親・保育者の事情や問題とどう向き合い、どう解決するか
保育者(父、母、祖父母など)にも様々な事情があります。
病気や怪我で外出もままならない、
妻ひとりがワンオペ育児で乗り切るしかない、
金銭面に大きな苦労を抱えており一日中働かざるを得ない……など。
保育者がベッタリ張り付いているのは、無理なのです。
そして、
ほんの少し目を離した隙にいなくなるのが子どもなのです。
大人が予想しないことをするのが子どもなのです。
ひとりの保育者の根性に任せられるほど育児は甘くありません。
あの時。
Aちゃんのお父さんが偶然通りかからなかったら……
Aちゃんのお父さんが声をかけてくれなかったら……
そのトラウマのせいか今でも、ひとりで歩く子どもを目で追いかけてしまいます。
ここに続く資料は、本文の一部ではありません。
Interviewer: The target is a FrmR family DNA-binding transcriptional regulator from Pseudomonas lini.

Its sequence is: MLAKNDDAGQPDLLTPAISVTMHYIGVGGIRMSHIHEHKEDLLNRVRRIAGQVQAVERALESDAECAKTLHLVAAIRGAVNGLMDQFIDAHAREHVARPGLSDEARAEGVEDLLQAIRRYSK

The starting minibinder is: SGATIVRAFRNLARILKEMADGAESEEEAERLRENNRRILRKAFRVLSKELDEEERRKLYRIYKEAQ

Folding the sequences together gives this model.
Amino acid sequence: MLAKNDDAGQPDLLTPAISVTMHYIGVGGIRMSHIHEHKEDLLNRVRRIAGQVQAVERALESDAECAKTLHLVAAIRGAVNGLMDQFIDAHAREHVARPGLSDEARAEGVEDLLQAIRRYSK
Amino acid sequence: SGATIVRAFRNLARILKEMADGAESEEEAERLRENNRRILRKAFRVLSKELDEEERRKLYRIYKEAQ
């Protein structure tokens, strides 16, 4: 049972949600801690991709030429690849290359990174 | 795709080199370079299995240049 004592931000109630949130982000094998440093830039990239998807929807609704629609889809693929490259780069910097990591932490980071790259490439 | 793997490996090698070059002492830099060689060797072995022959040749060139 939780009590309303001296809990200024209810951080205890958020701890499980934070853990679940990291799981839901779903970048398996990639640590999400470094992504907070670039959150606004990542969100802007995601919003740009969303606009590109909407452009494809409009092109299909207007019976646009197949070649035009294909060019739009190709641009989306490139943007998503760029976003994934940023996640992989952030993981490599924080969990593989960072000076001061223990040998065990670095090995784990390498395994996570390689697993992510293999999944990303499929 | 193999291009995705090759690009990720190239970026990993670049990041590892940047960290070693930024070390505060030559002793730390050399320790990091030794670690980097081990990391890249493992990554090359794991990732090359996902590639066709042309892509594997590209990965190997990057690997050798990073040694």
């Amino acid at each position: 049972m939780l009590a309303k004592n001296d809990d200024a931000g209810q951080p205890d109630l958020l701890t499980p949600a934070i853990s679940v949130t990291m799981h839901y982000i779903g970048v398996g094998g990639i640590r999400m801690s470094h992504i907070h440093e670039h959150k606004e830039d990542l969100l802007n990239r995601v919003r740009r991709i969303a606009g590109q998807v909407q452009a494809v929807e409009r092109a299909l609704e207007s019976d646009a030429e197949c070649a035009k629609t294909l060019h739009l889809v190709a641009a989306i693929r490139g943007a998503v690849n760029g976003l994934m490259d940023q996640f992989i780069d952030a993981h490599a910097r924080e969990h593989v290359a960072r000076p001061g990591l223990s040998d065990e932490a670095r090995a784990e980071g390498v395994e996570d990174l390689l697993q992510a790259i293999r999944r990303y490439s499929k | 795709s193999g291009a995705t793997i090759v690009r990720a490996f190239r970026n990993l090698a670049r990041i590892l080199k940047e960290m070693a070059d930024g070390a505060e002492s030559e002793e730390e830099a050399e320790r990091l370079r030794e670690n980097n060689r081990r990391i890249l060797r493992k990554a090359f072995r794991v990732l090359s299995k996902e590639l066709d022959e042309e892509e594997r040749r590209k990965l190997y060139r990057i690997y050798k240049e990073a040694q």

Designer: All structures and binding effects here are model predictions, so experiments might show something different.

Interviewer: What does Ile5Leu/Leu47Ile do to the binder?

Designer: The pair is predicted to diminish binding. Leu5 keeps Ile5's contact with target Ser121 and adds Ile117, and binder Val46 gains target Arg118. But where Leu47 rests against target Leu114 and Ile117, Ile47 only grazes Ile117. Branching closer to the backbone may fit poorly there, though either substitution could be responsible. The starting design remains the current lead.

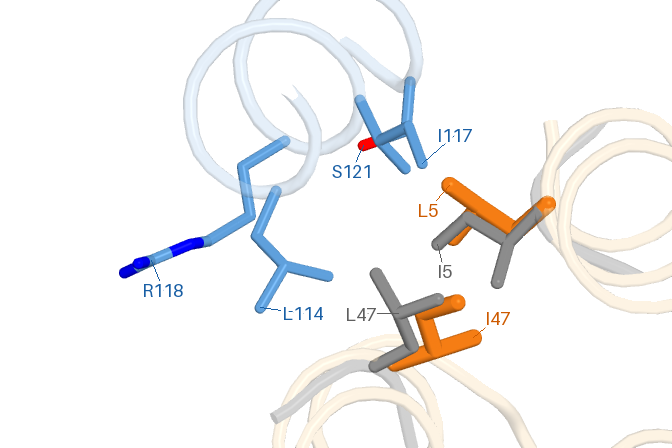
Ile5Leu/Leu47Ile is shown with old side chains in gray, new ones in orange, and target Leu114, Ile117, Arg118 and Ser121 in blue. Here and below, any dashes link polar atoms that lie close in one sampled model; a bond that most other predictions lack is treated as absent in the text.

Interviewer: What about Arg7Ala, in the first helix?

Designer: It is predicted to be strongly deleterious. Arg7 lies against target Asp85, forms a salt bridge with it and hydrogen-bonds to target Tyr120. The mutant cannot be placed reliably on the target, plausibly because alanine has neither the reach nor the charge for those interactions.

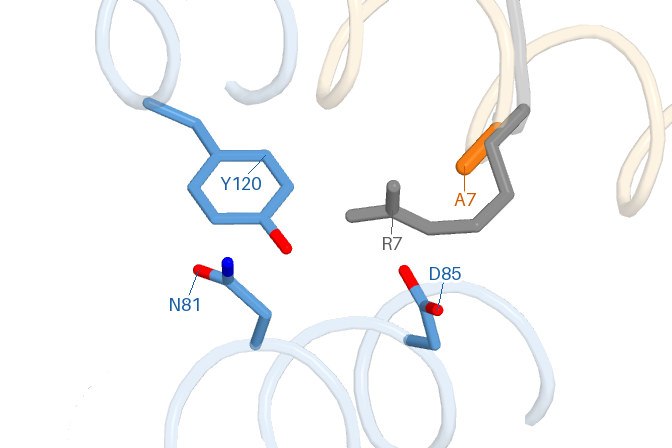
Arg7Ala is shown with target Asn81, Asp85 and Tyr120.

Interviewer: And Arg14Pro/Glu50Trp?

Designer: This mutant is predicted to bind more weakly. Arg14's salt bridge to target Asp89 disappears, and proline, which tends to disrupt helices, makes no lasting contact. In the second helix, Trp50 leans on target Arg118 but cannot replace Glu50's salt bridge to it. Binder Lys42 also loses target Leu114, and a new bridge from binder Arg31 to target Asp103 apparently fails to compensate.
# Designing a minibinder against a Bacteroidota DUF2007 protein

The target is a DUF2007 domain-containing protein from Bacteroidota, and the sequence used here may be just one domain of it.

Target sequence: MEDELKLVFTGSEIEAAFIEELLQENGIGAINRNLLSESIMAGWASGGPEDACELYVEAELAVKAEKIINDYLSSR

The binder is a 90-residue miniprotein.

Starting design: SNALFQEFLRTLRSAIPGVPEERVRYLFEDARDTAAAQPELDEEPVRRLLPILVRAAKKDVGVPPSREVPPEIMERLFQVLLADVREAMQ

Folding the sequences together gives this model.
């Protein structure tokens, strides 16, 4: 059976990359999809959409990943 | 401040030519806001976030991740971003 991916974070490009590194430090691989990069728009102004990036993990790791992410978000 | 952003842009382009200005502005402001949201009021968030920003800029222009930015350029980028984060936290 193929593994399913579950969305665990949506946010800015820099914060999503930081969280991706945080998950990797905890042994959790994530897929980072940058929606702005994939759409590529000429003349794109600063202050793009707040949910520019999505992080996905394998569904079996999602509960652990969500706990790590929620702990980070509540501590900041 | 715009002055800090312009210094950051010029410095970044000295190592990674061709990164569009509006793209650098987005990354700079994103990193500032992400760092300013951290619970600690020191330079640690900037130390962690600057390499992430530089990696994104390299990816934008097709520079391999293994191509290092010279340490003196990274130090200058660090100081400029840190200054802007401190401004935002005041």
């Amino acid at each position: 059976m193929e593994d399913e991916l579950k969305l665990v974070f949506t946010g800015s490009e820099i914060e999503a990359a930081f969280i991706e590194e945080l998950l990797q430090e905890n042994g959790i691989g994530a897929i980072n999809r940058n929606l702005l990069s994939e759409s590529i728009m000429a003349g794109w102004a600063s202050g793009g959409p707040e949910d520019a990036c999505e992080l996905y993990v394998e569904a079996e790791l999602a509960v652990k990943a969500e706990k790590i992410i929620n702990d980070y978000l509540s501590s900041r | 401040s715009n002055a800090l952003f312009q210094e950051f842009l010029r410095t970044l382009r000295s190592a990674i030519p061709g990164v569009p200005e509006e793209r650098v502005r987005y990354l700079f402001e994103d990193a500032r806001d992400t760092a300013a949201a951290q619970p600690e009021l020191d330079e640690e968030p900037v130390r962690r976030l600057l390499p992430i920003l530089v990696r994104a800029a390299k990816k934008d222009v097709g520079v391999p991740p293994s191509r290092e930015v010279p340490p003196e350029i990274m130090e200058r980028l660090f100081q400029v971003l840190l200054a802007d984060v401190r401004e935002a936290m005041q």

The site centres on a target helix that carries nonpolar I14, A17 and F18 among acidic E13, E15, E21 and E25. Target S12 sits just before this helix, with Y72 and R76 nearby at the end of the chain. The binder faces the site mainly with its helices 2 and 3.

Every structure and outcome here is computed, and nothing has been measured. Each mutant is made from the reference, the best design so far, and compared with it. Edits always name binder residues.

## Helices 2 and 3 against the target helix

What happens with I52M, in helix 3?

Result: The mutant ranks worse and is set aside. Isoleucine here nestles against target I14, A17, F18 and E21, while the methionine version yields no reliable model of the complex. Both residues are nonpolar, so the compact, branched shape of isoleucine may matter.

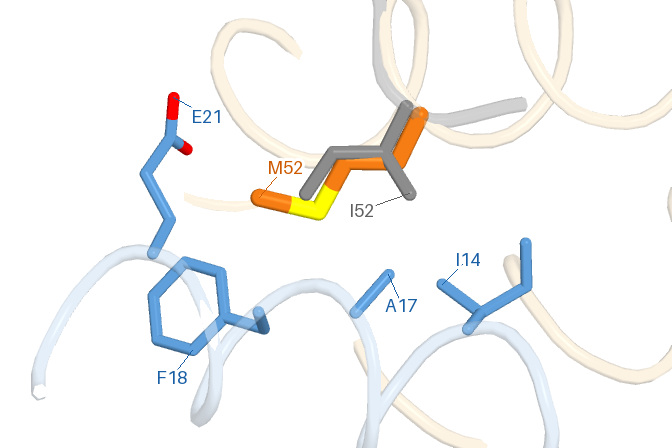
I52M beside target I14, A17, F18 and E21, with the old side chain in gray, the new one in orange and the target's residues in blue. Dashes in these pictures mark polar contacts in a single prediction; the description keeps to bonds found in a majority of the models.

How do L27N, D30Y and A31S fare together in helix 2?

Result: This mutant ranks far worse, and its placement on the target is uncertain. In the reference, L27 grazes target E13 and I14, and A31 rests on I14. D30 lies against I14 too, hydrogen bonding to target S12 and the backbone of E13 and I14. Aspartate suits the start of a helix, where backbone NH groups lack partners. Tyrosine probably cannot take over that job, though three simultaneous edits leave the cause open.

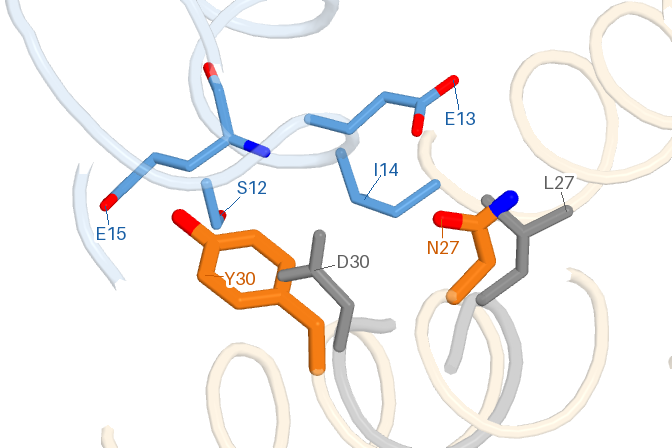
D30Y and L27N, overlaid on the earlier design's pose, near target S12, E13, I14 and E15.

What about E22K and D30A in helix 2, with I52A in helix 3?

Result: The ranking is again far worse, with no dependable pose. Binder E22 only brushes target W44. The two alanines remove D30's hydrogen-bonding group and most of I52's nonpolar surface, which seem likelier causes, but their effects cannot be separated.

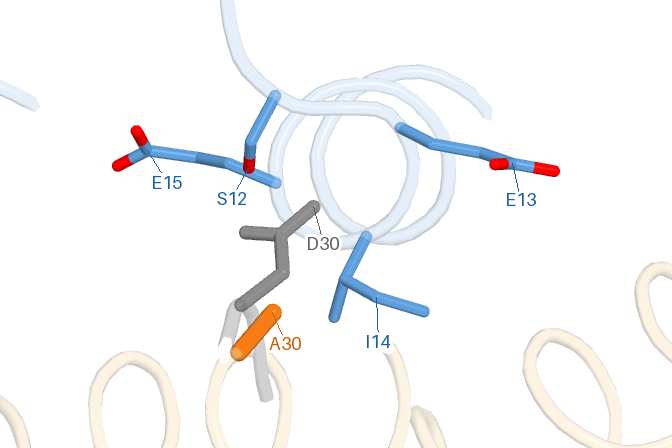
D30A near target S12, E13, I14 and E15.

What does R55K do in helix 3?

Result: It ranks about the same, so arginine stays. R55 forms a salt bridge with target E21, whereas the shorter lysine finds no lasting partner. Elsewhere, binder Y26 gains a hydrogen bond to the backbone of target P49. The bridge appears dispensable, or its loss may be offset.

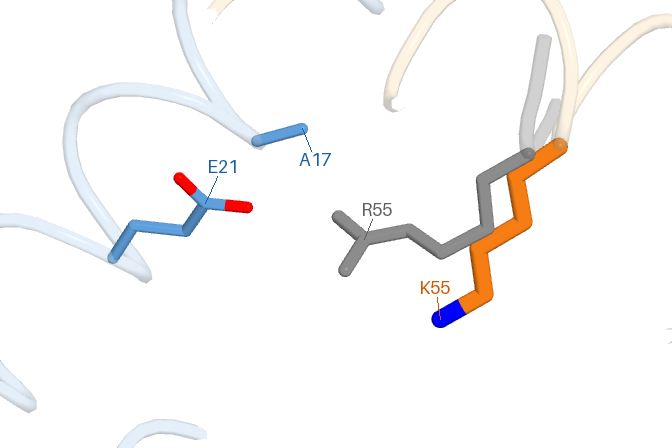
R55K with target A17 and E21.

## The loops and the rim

しかし、それぞれの子どもの後をくっついて歩くわけにもいきません。
誘拐未遂と虐待を経験して思うこと
私の幼少期から青年期にかけては生き地獄でした。
放置と暴力にまみれた機能不全家庭という環境だけでも地獄だったのに、そこから派生する様々な問題がさらなる地獄を作り出しました。
子どもが子どもらしく過ごせるためには、健やかに保護され、慈しみと愛によって見守られるべきです。
そして、当然ですが、子どもの近くに居る保育者(父母)もまた健全な状態に在ることが大事です。
それを叶えるには、社会の在りようが最も大きいのではないでしょうか。
差別、長時間労働、モラハラ・パワハラ・セクハラ・マタハラ、待機児童問題などの問題も、もう何年も言われ続けているにも関わらず解決の兆しはまったく見えません。
大人に、これほど余裕のない状況が続いているのですから、子どもを守る環境になり難いのも当然です。
オーストラリアの方と話した際に、こんなことを言われました。
日本の会社では夜の8時9時まで働くんだって?
じゃあ、いつ自分の人生を楽しむの?
夕食を終えたら、家族や友人たちとバスケットボールを楽しんで、妻と一杯やっている頃だよ!